> [WHAT TO PRODUCE] Below are entries; print them exactly from the first line through the one containing "The starting design is".

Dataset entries
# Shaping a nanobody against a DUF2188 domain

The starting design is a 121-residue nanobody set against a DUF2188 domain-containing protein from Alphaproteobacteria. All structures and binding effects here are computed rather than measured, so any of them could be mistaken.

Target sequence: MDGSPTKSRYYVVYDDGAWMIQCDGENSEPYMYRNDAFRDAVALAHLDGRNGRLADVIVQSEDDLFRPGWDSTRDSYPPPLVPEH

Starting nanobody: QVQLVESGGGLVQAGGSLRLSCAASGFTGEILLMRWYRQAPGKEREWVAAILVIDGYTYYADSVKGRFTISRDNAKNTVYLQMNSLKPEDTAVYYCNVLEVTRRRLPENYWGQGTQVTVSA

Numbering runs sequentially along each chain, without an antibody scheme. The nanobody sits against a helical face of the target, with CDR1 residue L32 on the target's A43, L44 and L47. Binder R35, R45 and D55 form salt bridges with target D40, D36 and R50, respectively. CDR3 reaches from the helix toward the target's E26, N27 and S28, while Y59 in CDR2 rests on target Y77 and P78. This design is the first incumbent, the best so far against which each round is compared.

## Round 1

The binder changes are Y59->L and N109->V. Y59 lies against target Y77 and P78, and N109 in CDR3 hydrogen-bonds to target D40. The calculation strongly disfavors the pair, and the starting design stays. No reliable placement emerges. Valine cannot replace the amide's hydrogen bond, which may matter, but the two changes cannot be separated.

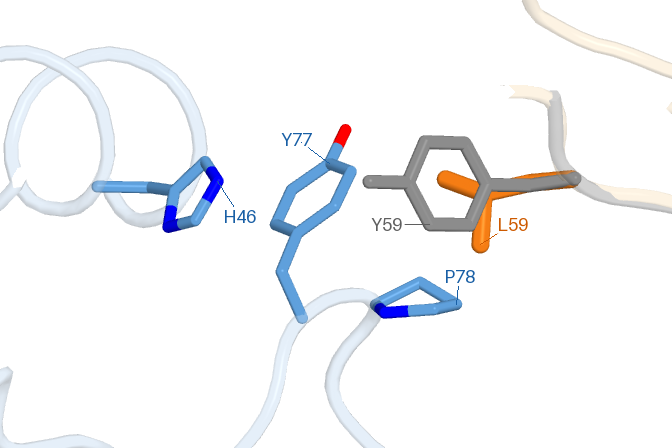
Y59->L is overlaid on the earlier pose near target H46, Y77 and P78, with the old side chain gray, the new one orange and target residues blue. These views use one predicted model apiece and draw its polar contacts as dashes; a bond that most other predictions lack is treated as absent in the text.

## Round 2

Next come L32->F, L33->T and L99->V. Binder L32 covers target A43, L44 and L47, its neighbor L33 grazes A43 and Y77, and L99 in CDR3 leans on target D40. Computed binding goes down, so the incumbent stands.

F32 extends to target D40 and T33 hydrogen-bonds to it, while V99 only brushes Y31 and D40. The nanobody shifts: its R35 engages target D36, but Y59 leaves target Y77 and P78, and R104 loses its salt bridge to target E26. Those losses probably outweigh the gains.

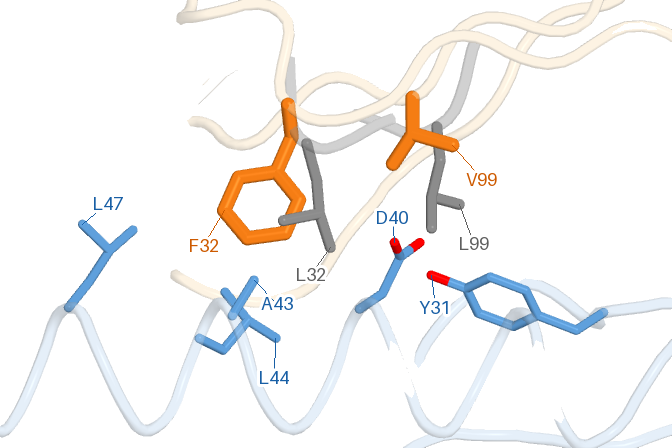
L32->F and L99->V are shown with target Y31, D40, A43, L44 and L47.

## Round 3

> [TASK ANSWER]
# Shaping a nanobody against a DUF2188 domain

The starting design is a 121-residue nanobody set against a DUF2188 domain-containing protein from Alphaproteobacteria. All structures and binding effects here are computed rather than measured, so any of them could be mistaken.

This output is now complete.